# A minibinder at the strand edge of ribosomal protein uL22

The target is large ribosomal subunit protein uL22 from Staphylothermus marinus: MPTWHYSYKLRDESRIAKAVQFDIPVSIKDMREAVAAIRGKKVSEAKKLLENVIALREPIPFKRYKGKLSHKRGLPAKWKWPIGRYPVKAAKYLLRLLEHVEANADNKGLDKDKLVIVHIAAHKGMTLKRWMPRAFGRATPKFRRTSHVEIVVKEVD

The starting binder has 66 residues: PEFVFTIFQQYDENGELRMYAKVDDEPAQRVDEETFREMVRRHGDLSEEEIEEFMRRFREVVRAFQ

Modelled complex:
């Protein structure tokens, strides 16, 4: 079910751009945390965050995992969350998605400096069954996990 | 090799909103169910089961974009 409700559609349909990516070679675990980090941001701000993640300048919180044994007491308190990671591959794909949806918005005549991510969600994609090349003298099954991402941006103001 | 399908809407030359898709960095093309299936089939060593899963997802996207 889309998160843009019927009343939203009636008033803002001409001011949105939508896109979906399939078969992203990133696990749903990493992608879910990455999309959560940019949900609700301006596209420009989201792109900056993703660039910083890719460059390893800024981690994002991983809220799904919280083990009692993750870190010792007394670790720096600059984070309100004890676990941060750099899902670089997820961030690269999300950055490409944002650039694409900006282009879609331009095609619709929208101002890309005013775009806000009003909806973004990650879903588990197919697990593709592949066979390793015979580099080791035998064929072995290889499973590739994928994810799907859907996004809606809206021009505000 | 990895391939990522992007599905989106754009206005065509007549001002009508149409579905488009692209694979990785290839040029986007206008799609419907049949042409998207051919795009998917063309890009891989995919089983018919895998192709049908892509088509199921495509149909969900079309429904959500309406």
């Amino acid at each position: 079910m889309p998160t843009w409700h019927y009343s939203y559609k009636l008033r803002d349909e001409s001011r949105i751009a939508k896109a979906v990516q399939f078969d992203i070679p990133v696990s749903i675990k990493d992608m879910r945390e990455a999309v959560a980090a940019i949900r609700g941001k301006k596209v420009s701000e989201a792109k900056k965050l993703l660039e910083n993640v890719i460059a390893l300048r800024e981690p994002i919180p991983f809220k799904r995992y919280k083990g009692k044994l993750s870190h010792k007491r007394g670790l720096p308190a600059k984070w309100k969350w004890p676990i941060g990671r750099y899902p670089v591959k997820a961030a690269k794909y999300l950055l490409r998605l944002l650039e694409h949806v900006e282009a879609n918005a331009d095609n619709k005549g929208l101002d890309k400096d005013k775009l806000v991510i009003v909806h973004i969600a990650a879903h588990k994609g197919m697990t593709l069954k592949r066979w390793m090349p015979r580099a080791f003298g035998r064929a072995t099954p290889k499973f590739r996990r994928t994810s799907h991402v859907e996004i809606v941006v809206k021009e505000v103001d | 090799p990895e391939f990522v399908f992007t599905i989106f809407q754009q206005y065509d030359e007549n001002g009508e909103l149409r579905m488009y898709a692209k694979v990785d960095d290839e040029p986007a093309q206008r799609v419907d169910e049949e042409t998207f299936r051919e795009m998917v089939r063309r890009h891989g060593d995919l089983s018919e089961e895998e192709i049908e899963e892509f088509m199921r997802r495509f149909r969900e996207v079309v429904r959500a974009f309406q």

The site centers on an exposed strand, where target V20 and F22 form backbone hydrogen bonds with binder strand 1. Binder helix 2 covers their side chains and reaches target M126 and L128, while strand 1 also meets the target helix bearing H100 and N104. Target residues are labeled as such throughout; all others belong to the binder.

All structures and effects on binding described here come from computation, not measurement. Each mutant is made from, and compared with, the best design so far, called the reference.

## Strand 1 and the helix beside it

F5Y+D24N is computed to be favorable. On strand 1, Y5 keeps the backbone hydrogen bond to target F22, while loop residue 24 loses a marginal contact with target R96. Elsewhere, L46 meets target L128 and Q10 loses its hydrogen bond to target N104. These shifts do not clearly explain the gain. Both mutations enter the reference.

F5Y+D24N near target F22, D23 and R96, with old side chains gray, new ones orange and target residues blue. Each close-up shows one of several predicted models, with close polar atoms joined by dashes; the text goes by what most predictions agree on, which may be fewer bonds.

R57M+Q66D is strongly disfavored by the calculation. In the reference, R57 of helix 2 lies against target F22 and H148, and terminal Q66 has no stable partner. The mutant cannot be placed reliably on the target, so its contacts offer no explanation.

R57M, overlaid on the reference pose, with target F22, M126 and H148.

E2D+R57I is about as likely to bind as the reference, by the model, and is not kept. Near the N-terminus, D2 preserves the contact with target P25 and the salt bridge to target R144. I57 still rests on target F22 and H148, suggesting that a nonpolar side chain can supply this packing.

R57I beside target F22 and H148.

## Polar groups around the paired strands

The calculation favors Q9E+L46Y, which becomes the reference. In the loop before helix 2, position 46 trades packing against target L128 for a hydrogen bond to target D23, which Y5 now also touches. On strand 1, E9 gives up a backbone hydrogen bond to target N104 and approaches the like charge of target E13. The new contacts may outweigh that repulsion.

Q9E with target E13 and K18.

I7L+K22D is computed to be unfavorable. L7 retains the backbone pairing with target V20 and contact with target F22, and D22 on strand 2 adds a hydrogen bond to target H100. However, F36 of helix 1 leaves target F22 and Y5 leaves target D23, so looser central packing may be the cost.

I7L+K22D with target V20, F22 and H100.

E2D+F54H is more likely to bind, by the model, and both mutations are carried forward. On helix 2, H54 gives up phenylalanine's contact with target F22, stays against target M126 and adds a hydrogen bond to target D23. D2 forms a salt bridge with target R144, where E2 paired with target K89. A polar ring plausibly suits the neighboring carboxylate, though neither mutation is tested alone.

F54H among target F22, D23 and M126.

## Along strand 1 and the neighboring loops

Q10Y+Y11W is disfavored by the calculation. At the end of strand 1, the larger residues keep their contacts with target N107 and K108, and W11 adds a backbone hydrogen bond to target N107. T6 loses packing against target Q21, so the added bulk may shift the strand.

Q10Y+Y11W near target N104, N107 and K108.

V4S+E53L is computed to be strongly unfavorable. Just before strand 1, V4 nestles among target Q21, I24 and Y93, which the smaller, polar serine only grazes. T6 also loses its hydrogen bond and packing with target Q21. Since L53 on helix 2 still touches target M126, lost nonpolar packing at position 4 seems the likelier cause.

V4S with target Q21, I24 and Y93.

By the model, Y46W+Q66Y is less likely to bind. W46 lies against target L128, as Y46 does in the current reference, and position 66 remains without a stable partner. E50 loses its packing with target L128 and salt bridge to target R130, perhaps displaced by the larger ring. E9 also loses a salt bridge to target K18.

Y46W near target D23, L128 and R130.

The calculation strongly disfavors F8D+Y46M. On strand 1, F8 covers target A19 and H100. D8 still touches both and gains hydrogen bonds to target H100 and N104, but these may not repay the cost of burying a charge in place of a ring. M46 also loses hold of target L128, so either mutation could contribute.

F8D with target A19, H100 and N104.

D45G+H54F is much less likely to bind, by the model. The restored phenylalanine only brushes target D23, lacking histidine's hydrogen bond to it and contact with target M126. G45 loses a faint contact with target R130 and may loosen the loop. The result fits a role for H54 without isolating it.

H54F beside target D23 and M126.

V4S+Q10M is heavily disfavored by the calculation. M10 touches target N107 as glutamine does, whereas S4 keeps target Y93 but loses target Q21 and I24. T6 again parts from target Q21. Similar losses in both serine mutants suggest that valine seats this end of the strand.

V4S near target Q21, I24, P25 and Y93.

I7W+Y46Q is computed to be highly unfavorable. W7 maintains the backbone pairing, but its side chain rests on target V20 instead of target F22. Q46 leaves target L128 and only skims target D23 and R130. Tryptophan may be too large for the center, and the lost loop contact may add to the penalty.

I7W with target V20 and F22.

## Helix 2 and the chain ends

====================

EXERCISE REQUIREMENTS: Return every record in full, word for word.

WRITTEN SOLUTION:
# A minibinder at the strand edge of ribosomal protein uL22

The target is large ribosomal subunit protein uL22 from Staphylothermus marinus: MPTWHYSYKLRDESRIAKAVQFDIPVSIKDMREAVAAIRGKKVSEAKKLLENVIALREPIPFKRYKGKLSHKRGLPAKWKWPIGRYPVKAAKYLLRLLEHVEANADNKGLDKDKLVIVHIAAHKGMTLKRWMPRAFGRATPKFRRTSHVEIVVKEVD

The starting binder has 66 residues: PEFVFTIFQQYDENGELRMYAKVDDEPAQRVDEETFREMVRRHGDLSEEEIEEFMRRFREVVRAFQ

Modelled complex:
């Protein structure tokens, strides 16, 4: 079910751009945390965050995992969350998605400096069954996990 | 090799909103169910089961974009 409700559609349909990516070679675990980090941001701000993640300048919180044994007491308190990671591959794909949806918005005549991510969600994609090349003298099954991402941006103001 | 399908809407030359898709960095093309299936089939060593899963997802996207 889309998160843009019927009343939203009636008033803002001409001011949105939508896109979906399939078969992203990133696990749903990493992608879910990455999309959560940019949900609700301006596209420009989201792109900056993703660039910083890719460059390893800024981690994002991983809220799904919280083990009692993750870190010792007394670790720096600059984070309100004890676990941060750099899902670089997820961030690269999300950055490409944002650039694409900006282009879609331009095609619709929208101002890309005013775009806000009003909806973004990650879903588990197919697990593709592949066979390793015979580099080791035998064929072995290889499973590739994928994810799907859907996004809606809206021009505000 | 990895391939990522992007599905989106754009206005065509007549001002009508149409579905488009692209694979990785290839040029986007206008799609419907049949042409998207051919795009998917063309890009891989995919089983018919895998192709049908892509088509199921495509149909969900079309429904959500309406």
């Amino acid at each position: 079910m889309p998160t843009w409700h019927y009343s939203y559609k009636l008033r803002d349909e001409s001011r949105i751009a939508k896109a979906v990516q399939f078969d992203i070679p990133v696990s749903i675990k990493d992608m879910r945390e990455a999309v959560a980090a940019i949900r609700g941001k301006k596209v420009s701000e989201a792109k900056k965050l993703l660039e910083n993640v890719i460059a390893l300048r800024e981690p994002i919180p991983f809220k799904r995992y919280k083990g009692k044994l993750s870190h010792k007491r007394g670790l720096p308190a600059k984070w309100k969350w004890p676990i941060g990671r750099y899902p670089v591959k997820a961030a690269k794909y999300l950055l490409r998605l944002l650039e694409h949806v900006e282009a879609n918005a331009d095609n619709k005549g929208l101002d890309k400096d005013k775009l806000v991510i009003v909806h973004i969600a990650a879903h588990k994609g197919m697990t593709l069954k592949r066979w390793m090349p015979r580099a080791f003298g035998r064929a072995t099954p290889k499973f590739r996990r994928t994810s799907h991402v859907e996004i809606v941006v809206k021009e505000v103001d | 090799p990895e391939f990522v399908f992007t599905i989106f809407q754009q206005y065509d030359e007549n001002g009508e909103l149409r579905m488009y898709a692209k694979v990785d960095d290839e040029p986007a093309q206008r799609v419907d169910e049949e042409t998207f299936r051919e795009m998917v089939r063309r890009h891989g060593d995919l089983s018919e089961e895998e192709i049908e899963e892509f088509m199921r997802r495509f149909r969900e996207v079309v429904r959500a974009f309406q």

The site centers on an exposed strand, where target V20 and F22 form backbone hydrogen bonds with binder strand 1. Binder helix 2 covers their side chains and reaches target M126 and L128, while strand 1 also meets the target helix bearing H100 and N104. Target residues are labeled as such throughout; all others belong to the binder.

All structures and effects on binding described here come from computation, not measurement. Each mutant is made from, and compared with, the best design so far, called the reference.

## Strand 1 and the helix beside it

F5Y+D24N is computed to be favorable. On strand 1, Y5 keeps the backbone hydrogen bond to target F22, while loop residue 24 loses a marginal contact with target R96. Elsewhere, L46 meets target L128 and Q10 loses its hydrogen bond to target N104. These shifts do not clearly explain the gain. Both mutations enter the reference.

F5Y+D24N near target F22, D23 and R96, with old side chains gray, new ones orange and target residues blue. Each close-up shows one of several predicted models, with close polar atoms joined by dashes; the text goes by what most predictions agree on, which may be fewer bonds.

R57M+Q66D is strongly disfavored by the calculation. In the reference, R57 of helix 2 lies against target F22 and H148, and terminal Q66 has no stable partner. The mutant cannot be placed reliably on the target, so its contacts offer no explanation.

R57M, overlaid on the reference pose, with target F22, M126 and H148.

E2D+R57I is about as likely to bind as the reference, by the model, and is not kept. Near the N-terminus, D2 preserves the contact with target P25 and the salt bridge to target R144. I57 still rests on target F22 and H148, suggesting that a nonpolar side chain can supply this packing.

R57I beside target F22 and H148.

## Polar groups around the paired strands

The calculation favors Q9E+L46Y, which becomes the reference. In the loop before helix 2, position 46 trades packing against target L128 for a hydrogen bond to target D23, which Y5 now also touches. On strand 1, E9 gives up a backbone hydrogen bond to target N104 and approaches the like charge of target E13. The new contacts may outweigh that repulsion.

Q9E with target E13 and K18.

I7L+K22D is computed to be unfavorable. L7 retains the backbone pairing with target V20 and contact with target F22, and D22 on strand 2 adds a hydrogen bond to target H100. However, F36 of helix 1 leaves target F22 and Y5 leaves target D23, so looser central packing may be the cost.

I7L+K22D with target V20, F22 and H100.

E2D+F54H is more likely to bind, by the model, and both mutations are carried forward. On helix 2, H54 gives up phenylalanine's contact with target F22, stays against target M126 and adds a hydrogen bond to target D23. D2 forms a salt bridge with target R144, where E2 paired with target K89. A polar ring plausibly suits the neighboring carboxylate, though neither mutation is tested alone.

F54H among target F22, D23 and M126.

## Along strand 1 and the neighboring loops

Q10Y+Y11W is disfavored by the calculation. At the end of strand 1, the larger residues keep their contacts with target N107 and K108, and W11 adds a backbone hydrogen bond to target N107. T6 loses packing against target Q21, so the added bulk may shift the strand.

Q10Y+Y11W near target N104, N107 and K108.

V4S+E53L is computed to be strongly unfavorable. Just before strand 1, V4 nestles among target Q21, I24 and Y93, which the smaller, polar serine only grazes. T6 also loses its hydrogen bond and packing with target Q21. Since L53 on helix 2 still touches target M126, lost nonpolar packing at position 4 seems the likelier cause.

V4S with target Q21, I24 and Y93.

By the model, Y46W+Q66Y is less likely to bind. W46 lies against target L128, as Y46 does in the current reference, and position 66 remains without a stable partner. E50 loses its packing with target L128 and salt bridge to target R130, perhaps displaced by the larger ring. E9 also loses a salt bridge to target K18.

Y46W near target D23, L128 and R130.

The calculation strongly disfavors F8D+Y46M. On strand 1, F8 covers target A19 and H100. D8 still touches both and gains hydrogen bonds to target H100 and N104, but these may not repay the cost of burying a charge in place of a ring. M46 also loses hold of target L128, so either mutation could contribute.

F8D with target A19, H100 and N104.

D45G+H54F is much less likely to bind, by the model. The restored phenylalanine only brushes target D23, lacking histidine's hydrogen bond to it and contact with target M126. G45 loses a faint contact with target R130 and may loosen the loop. The result fits a role for H54 without isolating it.

H54F beside target D23 and M126.

V4S+Q10M is heavily disfavored by the calculation. M10 touches target N107 as glutamine does, whereas S4 keeps target Y93 but loses target Q21 and I24. T6 again parts from target Q21. Similar losses in both serine mutants suggest that valine seats this end of the strand.

V4S near target Q21, I24, P25 and Y93.

I7W+Y46Q is computed to be highly unfavorable. W7 maintains the backbone pairing, but its side chain rests on target V20 instead of target F22. Q46 leaves target L128 and only skims target D23 and R130. Tryptophan may be too large for the center, and the lost loop contact may add to the penalty.

I7W with target V20 and F22.

## Helix 2 and the chain ends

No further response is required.